Staff were asked for feedback in a variety of ways, management held regular team meetings in order to review peoples care needs and gather feedback. Staff received annual appraisals as well as being able to share their thoughts and ideas for improvement during one-to-one support sessions.
Processes were in place to ensure people were listened to and involved. This included regular reviews, meetings and questionnaires sent out. Any issues arising from these were addressed by the management team.
Equity in access
People had equity in access. People made positive comments about the accessibility of the accommodation and service they receive. People were able to make very favourable comparisons with other services they had experienced and said Elpha Lodge was more attuned to their individual requirements, age and lifestyle. People were able to continue to celebrate the religion of their choice. One relative said “The Priest comes in to give them holy communion.”
Staff told us people were able to access care and support to enhance their wellbeing. Staff said people were the decision-makers about their care and flexible daily routines. Staff commented on the good range of mobility equipment available in the home for people to use.
External professionals did not raise any concerns about equity in access for people who lived at the service.
Processes were in place to ensure people had equal access to care and support. Staff received equality and diversity training to support this. Policies and procedures were in place to support staff.
Equity in experiences and outcomes
People were treated fairly and had not experienced any discrimination. Relatives could discuss any issues with staff relating to care being delivered, particularly if they thought care could be better provided in a different way.
Staff told us that people who were at risk of inequalities in care were identified and they ensured appropriate support was in place for them. Where people were not always able to freely express their views, staff would make changes in response to their reactions. For example, where people had little or no verbal communication, staff adapted their communication approach and style in line with individual needs.
Processes were in place to ensure there was equity in experiences and outcomes. Staff consistently reviewed people’s needs to promote positive experiences and outcomes.
Planning for the future
People were able to plan for the future. This included documenting how they should be cared for at the end of their life or if they should loose capacity to make decisions for themselves.

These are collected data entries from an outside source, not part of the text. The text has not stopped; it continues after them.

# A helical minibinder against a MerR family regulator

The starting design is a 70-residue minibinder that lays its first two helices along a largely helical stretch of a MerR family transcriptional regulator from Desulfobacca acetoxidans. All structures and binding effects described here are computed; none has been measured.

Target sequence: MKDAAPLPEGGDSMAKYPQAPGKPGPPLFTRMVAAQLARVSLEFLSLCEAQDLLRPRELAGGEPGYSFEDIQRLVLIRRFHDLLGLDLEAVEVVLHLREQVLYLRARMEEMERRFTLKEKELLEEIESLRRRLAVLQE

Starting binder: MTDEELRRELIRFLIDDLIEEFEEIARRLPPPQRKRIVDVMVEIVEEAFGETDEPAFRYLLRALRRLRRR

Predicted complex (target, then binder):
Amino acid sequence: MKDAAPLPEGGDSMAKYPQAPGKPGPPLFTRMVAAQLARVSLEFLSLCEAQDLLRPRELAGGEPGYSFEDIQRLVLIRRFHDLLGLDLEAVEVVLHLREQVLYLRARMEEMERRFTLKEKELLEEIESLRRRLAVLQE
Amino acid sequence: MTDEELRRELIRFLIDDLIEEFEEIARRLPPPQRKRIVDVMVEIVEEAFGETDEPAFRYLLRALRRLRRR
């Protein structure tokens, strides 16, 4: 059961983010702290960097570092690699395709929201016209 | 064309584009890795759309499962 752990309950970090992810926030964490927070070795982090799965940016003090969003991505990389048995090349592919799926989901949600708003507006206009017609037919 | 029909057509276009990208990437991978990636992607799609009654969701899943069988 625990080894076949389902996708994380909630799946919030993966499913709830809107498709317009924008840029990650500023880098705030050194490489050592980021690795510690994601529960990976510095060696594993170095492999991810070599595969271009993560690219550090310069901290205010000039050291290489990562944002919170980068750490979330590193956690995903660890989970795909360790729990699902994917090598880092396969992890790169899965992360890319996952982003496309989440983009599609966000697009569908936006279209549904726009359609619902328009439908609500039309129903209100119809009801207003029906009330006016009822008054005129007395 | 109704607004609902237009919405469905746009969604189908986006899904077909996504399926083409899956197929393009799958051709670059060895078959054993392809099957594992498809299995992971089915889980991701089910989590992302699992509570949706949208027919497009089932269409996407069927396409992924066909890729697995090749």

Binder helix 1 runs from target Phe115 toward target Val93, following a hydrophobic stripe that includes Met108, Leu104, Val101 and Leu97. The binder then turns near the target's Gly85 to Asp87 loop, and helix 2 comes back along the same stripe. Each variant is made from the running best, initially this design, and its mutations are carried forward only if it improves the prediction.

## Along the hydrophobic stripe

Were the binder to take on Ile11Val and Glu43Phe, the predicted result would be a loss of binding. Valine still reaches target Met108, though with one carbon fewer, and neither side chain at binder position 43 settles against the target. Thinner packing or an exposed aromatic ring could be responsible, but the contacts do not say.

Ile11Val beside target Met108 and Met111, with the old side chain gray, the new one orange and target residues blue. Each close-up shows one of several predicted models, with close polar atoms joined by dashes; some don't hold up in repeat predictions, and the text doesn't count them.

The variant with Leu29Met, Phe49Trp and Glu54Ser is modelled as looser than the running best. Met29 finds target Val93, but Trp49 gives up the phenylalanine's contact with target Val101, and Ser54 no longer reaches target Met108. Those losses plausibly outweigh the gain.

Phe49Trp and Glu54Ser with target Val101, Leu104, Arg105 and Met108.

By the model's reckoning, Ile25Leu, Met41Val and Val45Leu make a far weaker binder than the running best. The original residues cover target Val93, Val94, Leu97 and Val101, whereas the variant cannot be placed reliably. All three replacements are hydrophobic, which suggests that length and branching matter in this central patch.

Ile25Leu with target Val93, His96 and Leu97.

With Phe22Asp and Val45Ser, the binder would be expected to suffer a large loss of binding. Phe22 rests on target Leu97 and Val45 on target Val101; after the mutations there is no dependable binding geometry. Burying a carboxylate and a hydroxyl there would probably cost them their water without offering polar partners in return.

One relative said, “When my [relative] still had capacity, we planned everything for her decline in health and it is all written down and known to the care home.”

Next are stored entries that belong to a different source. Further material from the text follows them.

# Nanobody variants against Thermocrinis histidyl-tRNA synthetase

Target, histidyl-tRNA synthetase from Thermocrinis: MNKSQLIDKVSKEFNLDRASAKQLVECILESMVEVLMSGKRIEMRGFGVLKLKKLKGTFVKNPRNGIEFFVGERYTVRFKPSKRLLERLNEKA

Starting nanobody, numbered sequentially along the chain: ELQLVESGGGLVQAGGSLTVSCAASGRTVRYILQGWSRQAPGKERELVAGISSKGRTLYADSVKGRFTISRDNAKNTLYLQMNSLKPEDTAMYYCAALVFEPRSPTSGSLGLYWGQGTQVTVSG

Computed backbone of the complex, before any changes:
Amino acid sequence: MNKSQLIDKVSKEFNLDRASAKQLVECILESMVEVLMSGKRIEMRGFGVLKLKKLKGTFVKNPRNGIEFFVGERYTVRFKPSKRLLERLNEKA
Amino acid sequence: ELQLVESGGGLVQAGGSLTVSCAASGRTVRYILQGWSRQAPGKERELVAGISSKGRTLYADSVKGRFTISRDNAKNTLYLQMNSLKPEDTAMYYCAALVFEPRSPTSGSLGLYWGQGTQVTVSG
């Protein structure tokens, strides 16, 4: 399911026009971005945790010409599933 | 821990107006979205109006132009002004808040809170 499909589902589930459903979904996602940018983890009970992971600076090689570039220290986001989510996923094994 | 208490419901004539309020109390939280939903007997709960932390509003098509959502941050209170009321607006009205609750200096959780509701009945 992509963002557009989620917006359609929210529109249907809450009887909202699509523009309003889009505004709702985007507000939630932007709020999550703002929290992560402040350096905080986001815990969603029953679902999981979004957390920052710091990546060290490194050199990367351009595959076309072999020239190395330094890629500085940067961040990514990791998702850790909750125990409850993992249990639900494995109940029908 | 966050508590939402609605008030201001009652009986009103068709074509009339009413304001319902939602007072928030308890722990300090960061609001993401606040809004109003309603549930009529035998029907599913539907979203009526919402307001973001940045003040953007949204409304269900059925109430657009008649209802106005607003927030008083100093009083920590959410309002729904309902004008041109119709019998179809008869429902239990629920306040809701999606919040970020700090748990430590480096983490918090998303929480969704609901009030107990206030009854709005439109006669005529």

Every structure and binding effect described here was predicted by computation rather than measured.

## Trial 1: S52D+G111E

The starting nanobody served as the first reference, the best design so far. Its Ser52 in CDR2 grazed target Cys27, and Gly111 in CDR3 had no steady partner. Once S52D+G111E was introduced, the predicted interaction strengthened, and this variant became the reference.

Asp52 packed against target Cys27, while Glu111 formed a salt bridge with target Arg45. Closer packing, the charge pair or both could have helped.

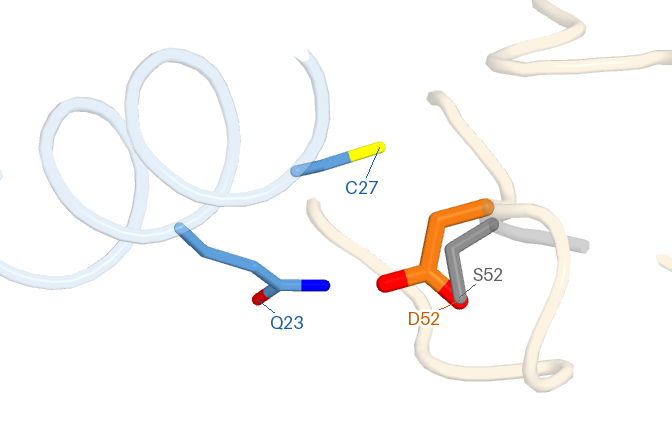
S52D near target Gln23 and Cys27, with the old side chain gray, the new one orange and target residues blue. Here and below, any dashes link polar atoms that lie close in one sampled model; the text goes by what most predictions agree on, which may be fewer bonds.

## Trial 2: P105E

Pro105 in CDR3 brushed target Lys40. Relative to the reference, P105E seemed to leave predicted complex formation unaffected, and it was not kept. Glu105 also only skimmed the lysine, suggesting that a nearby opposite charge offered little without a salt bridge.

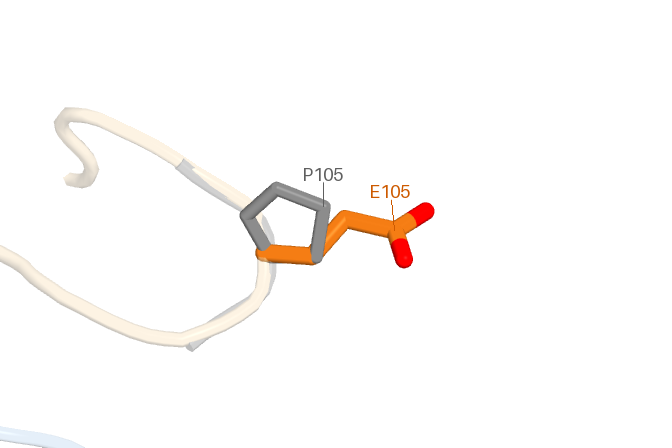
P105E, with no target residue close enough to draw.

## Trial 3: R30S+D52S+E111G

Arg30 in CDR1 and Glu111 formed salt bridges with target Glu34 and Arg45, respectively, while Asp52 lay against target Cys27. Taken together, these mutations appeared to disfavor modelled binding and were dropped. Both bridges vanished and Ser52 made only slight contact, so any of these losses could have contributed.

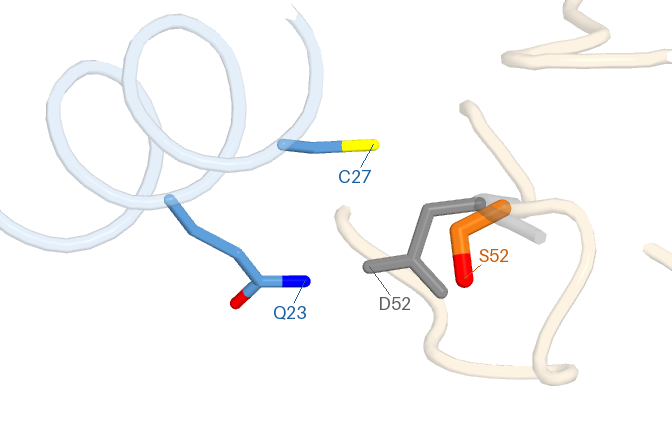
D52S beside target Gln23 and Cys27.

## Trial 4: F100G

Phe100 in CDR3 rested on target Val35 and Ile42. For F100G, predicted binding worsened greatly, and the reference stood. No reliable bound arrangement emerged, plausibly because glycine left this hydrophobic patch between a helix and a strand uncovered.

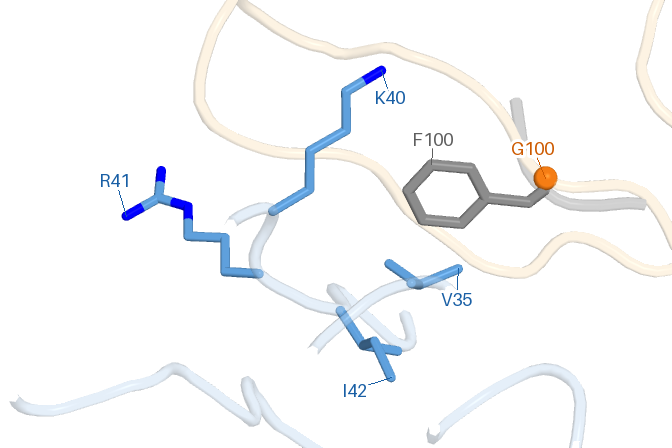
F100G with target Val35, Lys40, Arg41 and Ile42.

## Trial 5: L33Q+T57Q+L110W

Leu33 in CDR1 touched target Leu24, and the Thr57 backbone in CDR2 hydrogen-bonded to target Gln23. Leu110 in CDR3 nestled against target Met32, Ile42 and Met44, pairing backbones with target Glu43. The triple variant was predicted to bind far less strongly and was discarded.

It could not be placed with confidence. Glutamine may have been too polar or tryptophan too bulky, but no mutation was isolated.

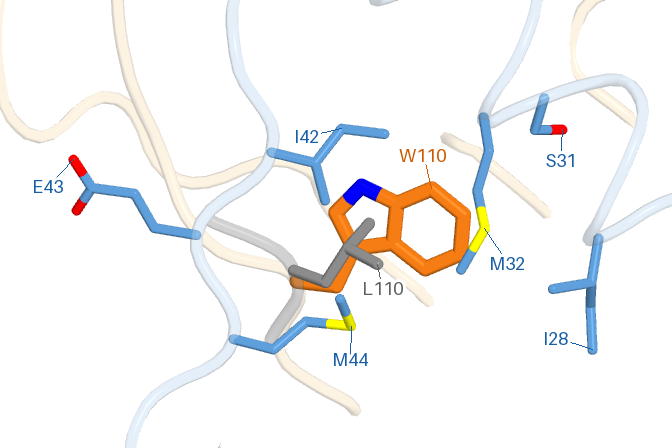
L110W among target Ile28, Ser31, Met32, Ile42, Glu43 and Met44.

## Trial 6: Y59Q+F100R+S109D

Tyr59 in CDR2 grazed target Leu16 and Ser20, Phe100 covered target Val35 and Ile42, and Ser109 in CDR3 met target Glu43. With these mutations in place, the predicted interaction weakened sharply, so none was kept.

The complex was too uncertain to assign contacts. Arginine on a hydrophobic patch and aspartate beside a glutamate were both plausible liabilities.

The registered manager and staff confirmed no person was receiving end of life care. Staff had completed end of life awareness training to support them if the need came to care for those at the end stages of their lives.
Processes were in place to plan for the future. End of life care plans were in place for those people who wished to have one and where this was not the case, this was revisited regularly. Where appropriate, 'Do Not Attempt Cardiopulmonary Resuscitation DNACPR were in place. A DNACPR is a decision made when it is not in a person's best interest to resuscitate them if their heart should stop beating suddenly and is signed off by a suitably qualified healthcare professional. Some people had emergency health care plans in place to avoid going to hospital in certain circumstances.